Всё дело в том, что из застенка Гумилёв, через свою жену Анну Ахматову, передал Симонову свои стихи, чтобы тот замолвил за него слово перед Сталиным. Но Гумилёва расстреляли, а Симонов присвоил стихи и, назвав их «Жди меня», получил через это всенародное признание. Опять же, современный человек помнит, что «Гумилёва расстреляли» (не в 1921, так в 1937), что «Ахматова была его женой» (неважно в каком году), что стихотворение «Жди меня» чрезвычайно известно, и что Константин Симонов был лукавый царедворец и вхож в кабинет Сталина. Связать какой-то непротиворечивой логикой эти темы современный человек уже не может. Но меня интересует другое. К этой истории прилагались стихи:
|
Не то чтобы любитель, но просто внимательный читатель Гумилёва, понимает другое: сам поэт поехал бы стреляться с тем, кто приписал ему эти стихи. И отнёсся бы к этой дуэли серьёзнее, чем к той, что случилось у него с Волошиным. Что за рифма «год // берёг», да и остальное — срам один. Кстати, о той дуэли — мистификация с Черубиной де Габриак тем была хороша, что стихи Черубины были равны стихам поэтессы Дмитриевой.
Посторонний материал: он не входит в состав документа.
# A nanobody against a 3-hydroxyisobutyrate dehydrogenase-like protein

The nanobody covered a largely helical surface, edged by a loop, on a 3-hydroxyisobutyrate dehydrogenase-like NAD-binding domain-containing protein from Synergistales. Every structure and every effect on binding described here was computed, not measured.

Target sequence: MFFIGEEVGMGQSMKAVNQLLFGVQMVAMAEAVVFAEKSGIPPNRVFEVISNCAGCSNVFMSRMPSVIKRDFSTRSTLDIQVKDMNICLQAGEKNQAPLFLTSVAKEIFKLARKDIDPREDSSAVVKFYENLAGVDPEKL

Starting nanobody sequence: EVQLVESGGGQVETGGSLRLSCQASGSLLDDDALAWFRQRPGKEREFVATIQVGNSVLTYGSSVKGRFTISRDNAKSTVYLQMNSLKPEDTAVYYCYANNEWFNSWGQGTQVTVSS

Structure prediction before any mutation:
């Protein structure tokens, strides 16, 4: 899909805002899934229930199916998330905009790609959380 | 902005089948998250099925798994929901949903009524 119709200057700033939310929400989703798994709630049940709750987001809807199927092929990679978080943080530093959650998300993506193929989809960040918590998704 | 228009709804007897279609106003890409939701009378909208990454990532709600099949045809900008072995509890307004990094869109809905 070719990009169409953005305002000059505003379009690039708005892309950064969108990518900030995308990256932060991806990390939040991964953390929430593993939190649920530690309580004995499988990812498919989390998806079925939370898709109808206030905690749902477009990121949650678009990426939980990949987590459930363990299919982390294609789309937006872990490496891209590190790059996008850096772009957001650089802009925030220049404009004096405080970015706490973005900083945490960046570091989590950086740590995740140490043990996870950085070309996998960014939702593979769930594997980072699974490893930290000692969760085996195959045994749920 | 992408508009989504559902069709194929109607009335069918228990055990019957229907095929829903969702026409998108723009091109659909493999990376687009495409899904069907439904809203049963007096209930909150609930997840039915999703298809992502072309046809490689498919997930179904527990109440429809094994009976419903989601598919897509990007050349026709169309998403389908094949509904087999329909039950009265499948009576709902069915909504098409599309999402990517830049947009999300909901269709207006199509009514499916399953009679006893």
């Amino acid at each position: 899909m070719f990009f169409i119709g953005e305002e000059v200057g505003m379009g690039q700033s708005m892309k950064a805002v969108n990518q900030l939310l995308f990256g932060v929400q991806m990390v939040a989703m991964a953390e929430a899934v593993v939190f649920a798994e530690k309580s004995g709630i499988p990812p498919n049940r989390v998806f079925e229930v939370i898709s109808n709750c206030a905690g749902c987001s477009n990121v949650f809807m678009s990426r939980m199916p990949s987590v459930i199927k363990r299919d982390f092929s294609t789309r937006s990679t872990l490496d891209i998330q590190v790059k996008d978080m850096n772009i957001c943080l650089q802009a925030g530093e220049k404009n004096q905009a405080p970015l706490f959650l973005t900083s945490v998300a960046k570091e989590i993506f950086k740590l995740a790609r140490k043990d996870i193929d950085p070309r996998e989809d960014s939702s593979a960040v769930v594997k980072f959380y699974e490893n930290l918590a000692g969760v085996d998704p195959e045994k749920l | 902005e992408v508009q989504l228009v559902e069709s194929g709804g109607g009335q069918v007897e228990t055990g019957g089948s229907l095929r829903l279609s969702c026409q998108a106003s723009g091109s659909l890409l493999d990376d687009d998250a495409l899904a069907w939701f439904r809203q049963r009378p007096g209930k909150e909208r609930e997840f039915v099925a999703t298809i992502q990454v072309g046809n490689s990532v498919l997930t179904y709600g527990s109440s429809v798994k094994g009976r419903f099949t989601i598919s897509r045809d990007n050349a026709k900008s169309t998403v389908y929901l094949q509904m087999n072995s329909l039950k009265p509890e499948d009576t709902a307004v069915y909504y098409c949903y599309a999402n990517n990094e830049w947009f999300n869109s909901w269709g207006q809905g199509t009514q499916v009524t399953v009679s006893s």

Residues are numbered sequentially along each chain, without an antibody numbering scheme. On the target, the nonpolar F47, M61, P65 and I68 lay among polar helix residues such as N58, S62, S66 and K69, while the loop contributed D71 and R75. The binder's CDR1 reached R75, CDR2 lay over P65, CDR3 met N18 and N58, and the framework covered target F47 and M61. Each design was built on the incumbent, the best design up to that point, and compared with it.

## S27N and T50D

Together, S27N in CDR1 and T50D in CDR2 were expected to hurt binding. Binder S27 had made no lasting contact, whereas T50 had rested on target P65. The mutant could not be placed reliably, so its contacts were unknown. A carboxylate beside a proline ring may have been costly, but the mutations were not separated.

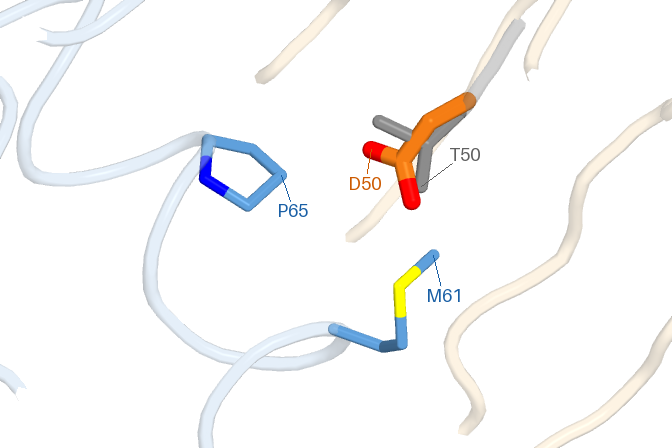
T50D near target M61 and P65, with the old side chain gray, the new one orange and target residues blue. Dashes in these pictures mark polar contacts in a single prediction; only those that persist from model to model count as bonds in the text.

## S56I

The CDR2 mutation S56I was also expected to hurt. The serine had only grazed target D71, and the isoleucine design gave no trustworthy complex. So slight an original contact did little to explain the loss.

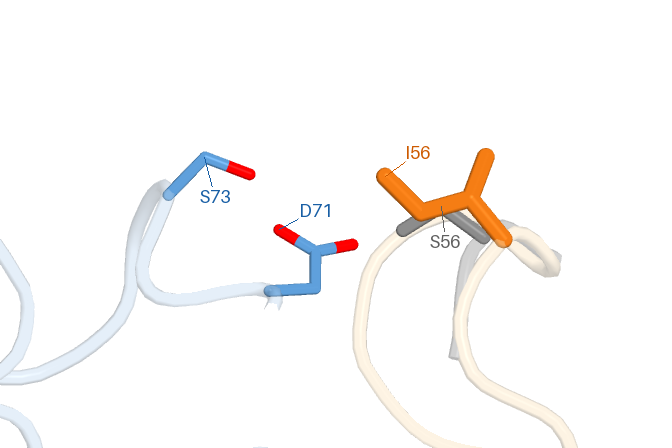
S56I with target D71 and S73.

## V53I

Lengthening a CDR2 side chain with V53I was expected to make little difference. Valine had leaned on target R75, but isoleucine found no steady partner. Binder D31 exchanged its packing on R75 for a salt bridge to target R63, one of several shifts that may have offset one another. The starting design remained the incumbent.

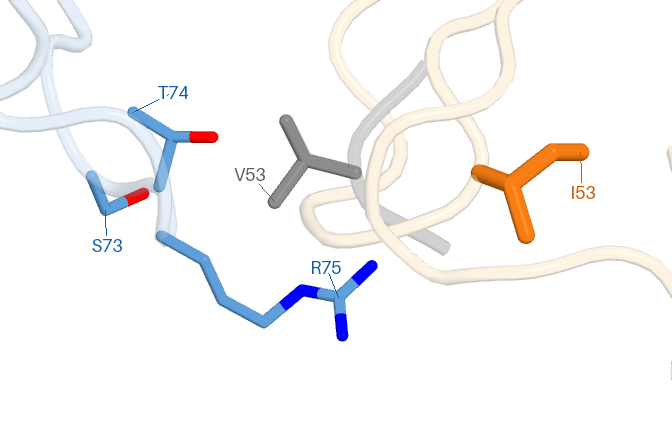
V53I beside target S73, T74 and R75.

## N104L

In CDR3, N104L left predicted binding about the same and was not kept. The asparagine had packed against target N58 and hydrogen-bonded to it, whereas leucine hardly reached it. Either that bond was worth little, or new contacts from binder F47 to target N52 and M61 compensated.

Нет, случались и удачные мистификации — Джеймс Макферсон издал поэмы кельтского барда Оссиана (жившего в III веке), якобы переведённые им с гэльского. Но Макферсон был незаурядный человек, не так уж поверхностно владевший материалом. Кстати, его обычно называют простым школьным учителем, но под конец жизни он стал даже членом парламента. Но и он был пойман на языке и стиле, однако Макферсон на фоне нынешних времён гигант, каких нет. Не надо думать, что в профессиональной литературной среде распознавание безошибочно.
Был такой забавный эксперимент (и не один), когда стихи Блока рассылали литконсультантам анонимно, и те отвечали, что результат пока неважный, но нужно работать и больше читать классику1. Я сам проделал такой эксперимент два раза. Да и сам бы не зарекался — простая начитанность тут помогает, как медицинская маска во время эпидемии: она лучше, чем ничего, но не панацея. Стихов в мире написано много (и пишется всё больше), хорошие поэты, бывает, пишут плохие стихи. Более того, с самими поэтами случаются истории, подобные той, что произошла с Василием Журавлёвым, который под своим именем напечатал чуть изменённое стихотворение Ахматовой.
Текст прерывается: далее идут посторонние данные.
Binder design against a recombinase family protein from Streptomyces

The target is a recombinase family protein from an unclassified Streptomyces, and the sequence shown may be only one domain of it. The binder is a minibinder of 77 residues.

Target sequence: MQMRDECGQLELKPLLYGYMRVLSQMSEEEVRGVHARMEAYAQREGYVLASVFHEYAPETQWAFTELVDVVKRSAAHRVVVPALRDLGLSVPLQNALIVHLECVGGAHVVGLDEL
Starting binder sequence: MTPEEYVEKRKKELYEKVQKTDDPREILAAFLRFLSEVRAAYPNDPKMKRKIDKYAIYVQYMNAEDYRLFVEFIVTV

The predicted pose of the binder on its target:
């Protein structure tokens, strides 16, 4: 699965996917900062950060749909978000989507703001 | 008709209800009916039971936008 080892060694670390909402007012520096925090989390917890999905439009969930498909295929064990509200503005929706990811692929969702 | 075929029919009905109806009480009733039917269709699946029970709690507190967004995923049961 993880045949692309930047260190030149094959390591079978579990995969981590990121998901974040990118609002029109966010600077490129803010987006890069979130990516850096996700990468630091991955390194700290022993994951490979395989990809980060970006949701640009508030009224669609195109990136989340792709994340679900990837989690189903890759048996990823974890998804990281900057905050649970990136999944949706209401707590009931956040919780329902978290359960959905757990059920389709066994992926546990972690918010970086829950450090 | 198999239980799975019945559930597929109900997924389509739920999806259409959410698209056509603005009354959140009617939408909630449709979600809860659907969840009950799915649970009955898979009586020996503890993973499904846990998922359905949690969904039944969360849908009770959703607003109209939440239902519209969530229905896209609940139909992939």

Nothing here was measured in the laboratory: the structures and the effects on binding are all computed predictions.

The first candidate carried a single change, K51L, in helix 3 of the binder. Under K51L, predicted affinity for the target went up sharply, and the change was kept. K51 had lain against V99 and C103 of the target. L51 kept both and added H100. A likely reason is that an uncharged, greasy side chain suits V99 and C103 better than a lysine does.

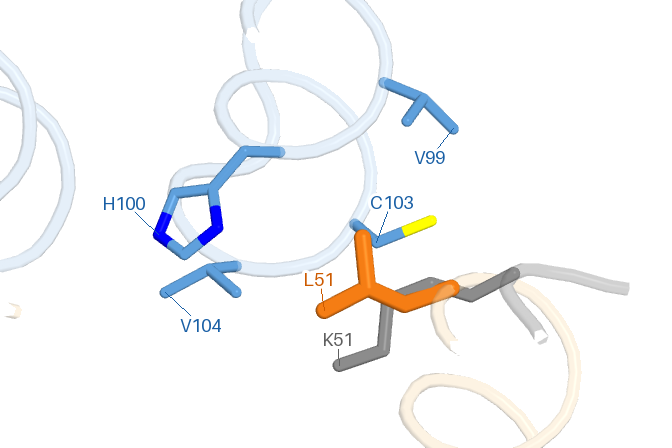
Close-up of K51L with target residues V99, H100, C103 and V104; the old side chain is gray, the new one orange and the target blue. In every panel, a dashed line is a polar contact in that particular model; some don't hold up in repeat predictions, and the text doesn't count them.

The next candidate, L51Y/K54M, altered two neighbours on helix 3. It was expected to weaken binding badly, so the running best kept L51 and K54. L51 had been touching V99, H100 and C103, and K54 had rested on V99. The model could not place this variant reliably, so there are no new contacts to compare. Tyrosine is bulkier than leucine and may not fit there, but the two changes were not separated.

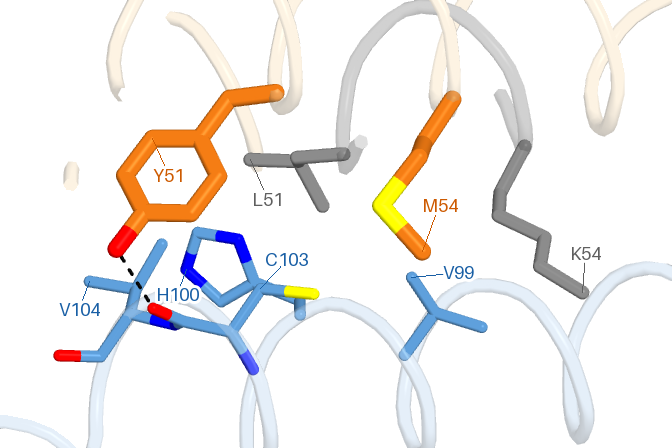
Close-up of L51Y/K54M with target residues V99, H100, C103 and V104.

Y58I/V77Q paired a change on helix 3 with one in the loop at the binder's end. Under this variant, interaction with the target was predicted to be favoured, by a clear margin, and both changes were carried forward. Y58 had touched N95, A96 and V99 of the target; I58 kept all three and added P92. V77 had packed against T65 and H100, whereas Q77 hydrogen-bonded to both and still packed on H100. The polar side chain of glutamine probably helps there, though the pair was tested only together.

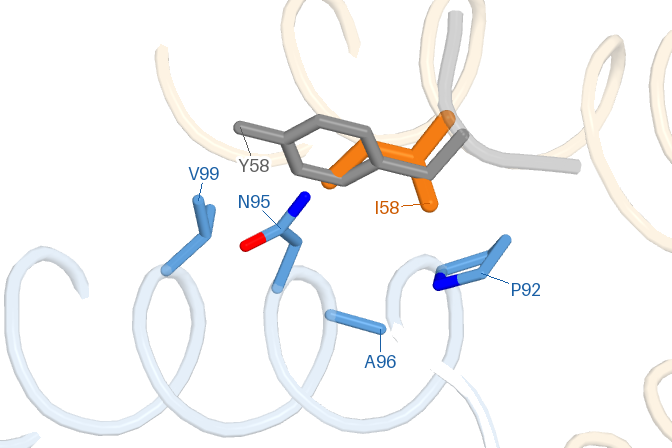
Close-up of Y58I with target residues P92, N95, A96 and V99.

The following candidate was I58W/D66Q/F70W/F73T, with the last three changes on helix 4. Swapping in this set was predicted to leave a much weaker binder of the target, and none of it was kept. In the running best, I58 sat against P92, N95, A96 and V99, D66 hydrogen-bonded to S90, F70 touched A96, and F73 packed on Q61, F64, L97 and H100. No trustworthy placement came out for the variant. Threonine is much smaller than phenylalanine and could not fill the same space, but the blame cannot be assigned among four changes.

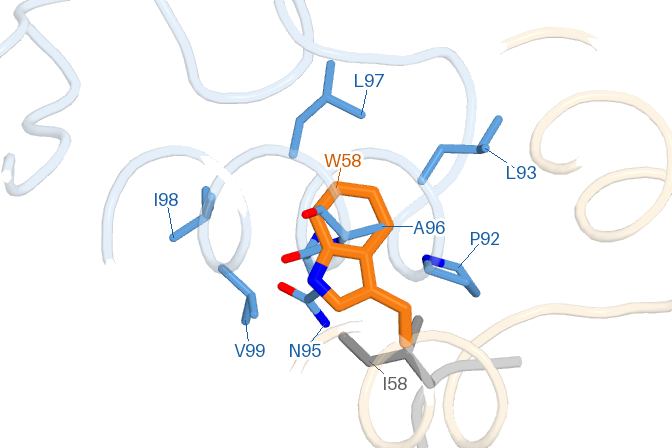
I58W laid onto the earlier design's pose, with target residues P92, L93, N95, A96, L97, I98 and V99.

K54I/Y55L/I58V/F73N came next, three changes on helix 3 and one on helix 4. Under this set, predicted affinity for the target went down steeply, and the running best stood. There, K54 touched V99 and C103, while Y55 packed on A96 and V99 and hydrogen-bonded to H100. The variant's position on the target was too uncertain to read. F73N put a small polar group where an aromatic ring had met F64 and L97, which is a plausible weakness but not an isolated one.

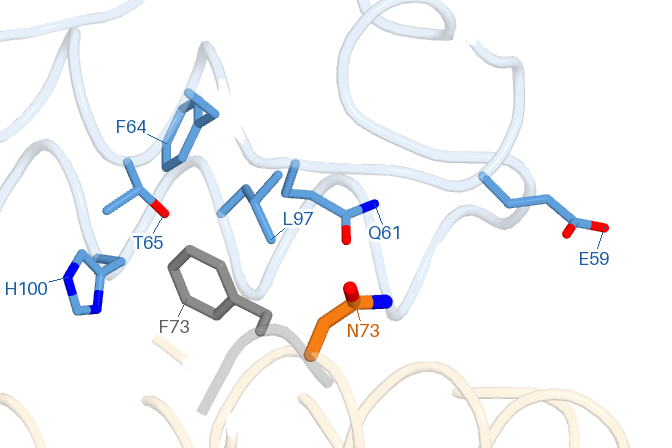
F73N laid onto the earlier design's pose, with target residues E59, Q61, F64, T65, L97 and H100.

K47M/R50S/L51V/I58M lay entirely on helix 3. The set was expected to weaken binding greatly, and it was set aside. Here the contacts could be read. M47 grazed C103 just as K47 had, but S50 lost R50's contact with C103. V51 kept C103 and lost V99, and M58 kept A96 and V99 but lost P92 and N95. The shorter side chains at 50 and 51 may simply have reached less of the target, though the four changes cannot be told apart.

Почему это всё интересно именно сейчас, в разгар мировой тревоги, когда у людей много других забот? Разве нет иного повода сказать, что большинство читателей не понимают смысла прочитанного.
Что они невежественны и готовы распространять любую глупость, потому что их восхищает сам акт распространения и причастности к новости.
Что в какой-то момент им плевать на логику, а главное напомнить миру, что вот он — Добчинский, и вот он — Бобчинский.
Они стучат по клавишам в своём домике и ещё живы. Отвечу так: поводов к этому есть масса, но почему бы не этот: ведь действительно невежественны, действительно готовы распространять чушь и действительно восхищает акт говорения. Истинное положение вещей никого не волнует, да и сама задача об исследовании реальности не стоит.
Но ещё меня интересует общественный запрос и то, как формируется ответ на него. Я как-то написал большой текст про истории повышенной духовности, которые кочуют по умам, возвращаясь то и дело, — как респираторные вирусы.
Руки Дюрера или цветы Татьяны Яковлевой, план Даллеса или планы Сталина.
И всегда находились люди, которые, обладали возможностами для обнаружения обмана, но всё равно оперировали вымыслом как реальной историей. Им хотелось верить, что Маяковский, как бедная Лиза, кормил цветами Яковлеву, и действительность проминалась под это желание. Что вот, от нас скрывали, а знаменитость оказалась такой же подлой, как мы, а на далёком перевале духи гор убили туристов.
Кажется, таким образом мироздание проверяет нас на прочность.
А, может, уже проверило, просто раньше ленилось сделать оргвыводы.